Earlier this week I attended a fascinating presentation at the Gordon Institute of Business Studies (GIBS) where they unpacked the first part of a piece of research into Enterprise and Supplier Development (ESD) initiatives in South Africa.
Comprising a working paper entitled: “Enterprise and Supplier Development Ecosystem Effectiveness in South Africa”, the research forms part of the GIBS Responsible Finance unit and looks at whether ESD is meeting its stated goals.
What is Enterprise and Supplier Development (ESD)?
As a quick reminder: “Enterprise Development (ED) and Supplier Development (SD) is one of the three priority elements of the Broad-Based Black Economic Empowerment (B-BBEE) Scorecard. The aim is to strengthen local procurement, enhance local supplier development programmes and increase financial support towards black entities.”
Depending on your sector and code, organisations are expected to contribute between 2% and 5% of Net Profit After Tax (NPAT) to supporting black-owned Exempted Micro-Enterprises (EMEs) (R10million and less annual revenue), and Qualifying
Small Enterprises (QSEs) (annual revenue of between R10 million and R50 million).
Is Enterprise and Supplier Development (ESD) actually achieving its aims?
Despite billions of Rands being invested in the ESD process, there is very limited evidence to suggest that ESD programmes are actually working or delivering the intended support for the SME sector.
The short answer is that it is very hard to provide a definitive answer to this question – this is due to a a number of factors ranging from the structure of the South African economy through to the COVID-19 pandemic and lack of economic growth.
What are the some of the key factors influencing success or failure in the ESD universe?
Short-term thinking when it comes to ESD:
The first is that we often underestimate the gap between Enterprise Development and Supplier Development. It is relatively easy to invest support in SMEs, it is very different story to integrate these SMEs into your supply chain.
Consider being a components manufacturer for an automotive OEM where you need to comply with regulated manufacturing standards, need to integrate safety and technology standards into your operations and have capacity to meet minimum order quantities. These are not things which happen overnight – it takes a combined effort between the Measured Entity and the supplier over many months and years to align.
Despite this, many of the ESD programmes which are in the market are short-term in nature with organisations being incentivised to support more – rather than better quality – SMEs.
Is it the role of business to develop SMEs?

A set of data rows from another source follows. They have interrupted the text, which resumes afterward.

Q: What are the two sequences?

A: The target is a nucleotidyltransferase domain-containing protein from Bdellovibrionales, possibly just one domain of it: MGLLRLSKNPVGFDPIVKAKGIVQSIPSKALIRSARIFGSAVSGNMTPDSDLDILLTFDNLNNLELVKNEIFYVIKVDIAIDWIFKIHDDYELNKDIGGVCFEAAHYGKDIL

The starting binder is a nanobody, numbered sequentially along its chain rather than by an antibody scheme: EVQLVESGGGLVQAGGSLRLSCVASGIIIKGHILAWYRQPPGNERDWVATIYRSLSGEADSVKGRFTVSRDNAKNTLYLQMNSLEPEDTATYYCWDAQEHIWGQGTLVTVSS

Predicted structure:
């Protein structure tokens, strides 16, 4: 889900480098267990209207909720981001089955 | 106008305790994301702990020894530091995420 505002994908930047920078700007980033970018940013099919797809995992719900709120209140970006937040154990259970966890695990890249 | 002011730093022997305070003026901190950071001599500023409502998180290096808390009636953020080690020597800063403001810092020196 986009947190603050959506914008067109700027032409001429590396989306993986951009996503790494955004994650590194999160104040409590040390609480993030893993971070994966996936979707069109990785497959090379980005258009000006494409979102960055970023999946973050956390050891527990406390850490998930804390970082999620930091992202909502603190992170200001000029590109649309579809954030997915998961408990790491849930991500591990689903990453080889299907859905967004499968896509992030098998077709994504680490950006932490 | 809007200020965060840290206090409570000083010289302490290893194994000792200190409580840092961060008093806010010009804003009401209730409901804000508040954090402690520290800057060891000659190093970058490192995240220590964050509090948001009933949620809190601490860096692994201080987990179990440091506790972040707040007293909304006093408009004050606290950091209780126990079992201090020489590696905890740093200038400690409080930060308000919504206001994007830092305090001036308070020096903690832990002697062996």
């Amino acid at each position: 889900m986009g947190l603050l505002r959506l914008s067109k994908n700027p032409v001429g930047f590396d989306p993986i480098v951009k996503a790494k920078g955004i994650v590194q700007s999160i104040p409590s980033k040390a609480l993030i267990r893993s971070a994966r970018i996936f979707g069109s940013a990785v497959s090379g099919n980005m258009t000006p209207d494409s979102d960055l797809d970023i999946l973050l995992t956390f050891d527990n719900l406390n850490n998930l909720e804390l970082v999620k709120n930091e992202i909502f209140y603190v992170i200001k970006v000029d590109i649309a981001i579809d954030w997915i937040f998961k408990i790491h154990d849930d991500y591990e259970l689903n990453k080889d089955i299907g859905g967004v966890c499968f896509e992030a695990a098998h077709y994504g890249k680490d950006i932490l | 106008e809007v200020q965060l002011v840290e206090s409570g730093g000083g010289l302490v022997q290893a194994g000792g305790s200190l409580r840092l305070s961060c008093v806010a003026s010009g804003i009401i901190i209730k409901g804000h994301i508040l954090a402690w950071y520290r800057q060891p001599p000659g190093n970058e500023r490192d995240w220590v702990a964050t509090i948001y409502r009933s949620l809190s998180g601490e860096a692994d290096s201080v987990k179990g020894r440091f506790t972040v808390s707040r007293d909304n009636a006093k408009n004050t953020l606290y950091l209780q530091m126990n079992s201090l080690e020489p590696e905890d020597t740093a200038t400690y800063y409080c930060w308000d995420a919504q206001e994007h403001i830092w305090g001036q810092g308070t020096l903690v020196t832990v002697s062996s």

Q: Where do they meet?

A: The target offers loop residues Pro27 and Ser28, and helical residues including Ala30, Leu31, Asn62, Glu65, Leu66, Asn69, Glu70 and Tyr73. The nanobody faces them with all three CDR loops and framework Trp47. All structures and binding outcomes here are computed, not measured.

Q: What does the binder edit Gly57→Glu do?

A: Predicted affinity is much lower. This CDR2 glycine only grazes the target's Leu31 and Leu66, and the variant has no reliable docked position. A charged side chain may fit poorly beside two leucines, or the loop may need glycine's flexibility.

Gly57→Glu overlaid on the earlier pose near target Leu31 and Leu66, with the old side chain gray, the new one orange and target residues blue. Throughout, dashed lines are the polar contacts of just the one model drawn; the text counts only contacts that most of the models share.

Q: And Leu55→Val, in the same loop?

One of the debates which continues to rage on is whether it is the purpose of businesses to artificially develop other SMEs.
Earlier this year, we attended a workshop where a mining executive and an ESD executive from a bank went head-to-head on this topic. The mining executive made the point that their core business was mining – not funding glove and safety equipment manufacturers (as an example).
The banking representative rebuttal was that it was “the right thing to do because the country needs SMEs because they create jobs”.
Unfortunately, this is one of the problems with the ESD space: Everybody wants to help SMEs flourish but the primary way for SMEs to grow is by growing the economy.
ESD thresholds should potentially be reviewed:
An interesting discussion point around the world of ESD related to the thresholds for ESD investments.
The point was made that the R10m and R50m thresholds had not been reviewed since. The ESD legislation had been introduced. This raised some interesting discussions around where in the value chain ESD was actually the most effective.
Was the purpose to support start-up and early-stage businesses in the EME universe or more mature businesses?
Specialists versus generalists:
Organisations should take a long, hard look at the types of opportunities they are making available in their ESD universe. Too often the opportunities being made available to SMEs are in the highly-commoditised, low margin areas of their supply chain (Maintenance, Cleaning, Recruitment etc.)
Higher margin, better quality opportunities remain reserved for established/entrenched suppliers with the Measured Entity complaining that they cannot identify suitable suppliers. Legal, finance / financial services and other advisory work are areas where many supply chains could be opened up.
Leakage in the ESD universe is becoming an issue:
The ESD universe often has a number of intermediaries who are all looking for their piece of the pie – ESD is becoming a “sold” product rather than a bought product.
This was one of the key findings of the GIBS research which was cause for concern. Funders were looking to meet their ESD spend targets and would then hand over their budgets to intermediaries who would then cobble together random SMEs for a 12-month programme.
There was some mention [at the GIBS presentation] of “regulation” of ESD coming in, but this would appear to be challenging as it would likely lead to existing players becoming deeper entrenched.
What is clear is that the Enterprise and Supplier Development landscape is becoming increasingly more sophisticated as businesses expect greater impact from their investments. With alternative funding mechanisms such as Responsible Finance, Sustainability-Linked funding, and Environmental, Social and Governance (ESG) funding being made available, we can expect greater scrutiny on how this funding is deployed and the impact it delivers.